All this has contributed to low production which has caused an economic contribution of 13% to the economy from a peak of over 30%.

“The continued decline of the economy has led to several manufacturing companies closing operations. Very little foreign direct investment has come into the country as a result of the government’s indigenisation policies, the high cost of capital and socio-political instability,” United Kingdom-based realtor Knight Frank said.
Without the capital to improve production capacity and the foreign currency to buy the raw materials needed to produce goods timeously, the manufacturing sector will not improve.

Bankruptcies and sovereign debt defaults
Government’s high expenditure has led to it neglecting to take care of its debts and thus has defaulted on many loans.

Since 2013, government has had a long penchant for over borrowing without being able to service those funds.

Chewing into its revenue has been the wage bill which if trimmed could save government billions.

Even though government presented its arrears clearance plan in Lima, Peru in 2015, it has only managed to clear arrears to the International Monetary Fund (IMF) and is still left with over a $1 billion to clear its World Bank debt.

“The IMF typically portrays itself as apolitical, but we nonetheless believe that Zimbabwe’s considerable arrears to international financial institutions such as the World Bank mean that the Fund would be less likely to rush into any new arrangement following a fraudulent election.
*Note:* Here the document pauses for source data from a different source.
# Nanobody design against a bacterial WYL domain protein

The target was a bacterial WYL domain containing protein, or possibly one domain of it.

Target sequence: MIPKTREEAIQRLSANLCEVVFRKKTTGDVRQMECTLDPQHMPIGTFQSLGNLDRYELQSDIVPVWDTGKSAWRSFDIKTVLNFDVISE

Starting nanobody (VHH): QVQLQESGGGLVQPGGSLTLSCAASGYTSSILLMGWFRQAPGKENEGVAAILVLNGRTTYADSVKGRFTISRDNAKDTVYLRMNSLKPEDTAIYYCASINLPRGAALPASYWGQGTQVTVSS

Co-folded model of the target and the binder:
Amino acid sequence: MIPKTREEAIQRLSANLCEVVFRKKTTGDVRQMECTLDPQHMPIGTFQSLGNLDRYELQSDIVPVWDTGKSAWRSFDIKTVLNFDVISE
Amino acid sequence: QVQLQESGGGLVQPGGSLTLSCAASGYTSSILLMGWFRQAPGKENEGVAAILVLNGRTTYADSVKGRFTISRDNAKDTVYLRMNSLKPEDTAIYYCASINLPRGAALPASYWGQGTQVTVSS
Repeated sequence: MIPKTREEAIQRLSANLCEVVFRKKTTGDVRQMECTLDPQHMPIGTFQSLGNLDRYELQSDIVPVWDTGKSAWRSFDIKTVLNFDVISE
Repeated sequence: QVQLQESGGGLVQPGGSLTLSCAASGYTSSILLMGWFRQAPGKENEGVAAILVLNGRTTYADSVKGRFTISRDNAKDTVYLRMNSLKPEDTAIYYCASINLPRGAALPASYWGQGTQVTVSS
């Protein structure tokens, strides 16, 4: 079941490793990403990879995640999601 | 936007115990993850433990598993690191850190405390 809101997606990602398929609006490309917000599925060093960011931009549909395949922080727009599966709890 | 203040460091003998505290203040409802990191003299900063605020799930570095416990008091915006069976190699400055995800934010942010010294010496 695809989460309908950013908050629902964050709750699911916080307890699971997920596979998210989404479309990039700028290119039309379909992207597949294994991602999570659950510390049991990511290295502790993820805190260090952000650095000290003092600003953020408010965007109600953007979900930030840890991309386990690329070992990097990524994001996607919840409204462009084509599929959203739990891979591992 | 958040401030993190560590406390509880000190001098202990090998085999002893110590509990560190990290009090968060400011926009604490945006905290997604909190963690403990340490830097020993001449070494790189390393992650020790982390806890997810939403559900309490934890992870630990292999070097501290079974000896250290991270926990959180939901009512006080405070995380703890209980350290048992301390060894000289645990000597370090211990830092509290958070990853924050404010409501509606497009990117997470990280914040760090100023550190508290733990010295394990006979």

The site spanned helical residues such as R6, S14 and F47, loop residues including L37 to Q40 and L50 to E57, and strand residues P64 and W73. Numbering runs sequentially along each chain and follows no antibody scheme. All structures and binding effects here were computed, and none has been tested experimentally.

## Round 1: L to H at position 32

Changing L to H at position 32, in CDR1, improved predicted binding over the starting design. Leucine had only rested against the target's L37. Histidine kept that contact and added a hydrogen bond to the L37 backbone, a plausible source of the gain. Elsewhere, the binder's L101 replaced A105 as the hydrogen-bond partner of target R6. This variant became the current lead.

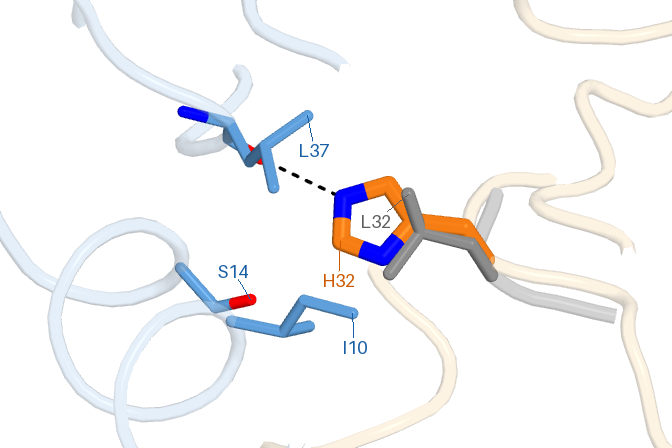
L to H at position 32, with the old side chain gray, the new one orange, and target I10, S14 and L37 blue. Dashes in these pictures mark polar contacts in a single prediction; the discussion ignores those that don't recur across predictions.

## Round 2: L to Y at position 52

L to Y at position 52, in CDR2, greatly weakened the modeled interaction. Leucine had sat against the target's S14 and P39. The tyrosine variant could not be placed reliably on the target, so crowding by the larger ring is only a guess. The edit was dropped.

Without international support, we would not expect to see the kind of investment needed to kick-start the country’s economic recovery,” BMI Research said.

It was only in the 2018 National Budget that government finally proposed ways of reducing its huge wage bill that is still yet to yield results.

Reduced trade and commerce

While total trade has risen over the past few years, the consumptive nature of the economy has caused trade to be negative on the back of higher imports than exports.

This has caused widening deficits on a year-to-year basis since 2013 that have been averaging about $2 billion annually in the past three years alone.

Last month, central bank governor John Mangudya said the economy hit a $1 billion trade deficit in the first four months of 2018.

Economist Kipson Gundani said the increased consumptive nature in the economy was due to lower earnings of individuals over the years and an almost non-existent savings culture in the economy that has turned it consumptive in nature.

“It is never good to be highly consumptive because if you then analyse the quality of the trade even if aggregate trade has been increasing you would then discover the bulk of the trade in consumptive goods which are not value added, so it is a leakage in the economy,” he said.

“If you are a highly consumptive country and those products are not local products, it means it becomes an absolute leakage where the economy is losing wealth,” he said.

So, no matter if total trade has grown as long as the country remains highly consumptive trade will continue to remain negative something which the current government has yet to address, analysts say.

Sustained volatility in currency values

The country may not have a local currency but the growth in premiums in the parallel money market has caused a loss in value in real time gross settlement balances, EcoCash balances and even the pseudo-currency bond notes against the greenback.

With these distortions, inflation has been on the rise with the parallel market now effectively determining the pace of the economy.

Already, 25% of the forex used by industry comes from the parallel market.

Making matters worse is that the Reserve Bank of Zimbabwe only has $1,19 billion worth of liquidity facilities which is not enough to address the forex challenges helping the parallel market stay afloat.


For all these reasons the economy is front and centre going into next month’s elections which BMI Research warns will be critical if the economy is to recover.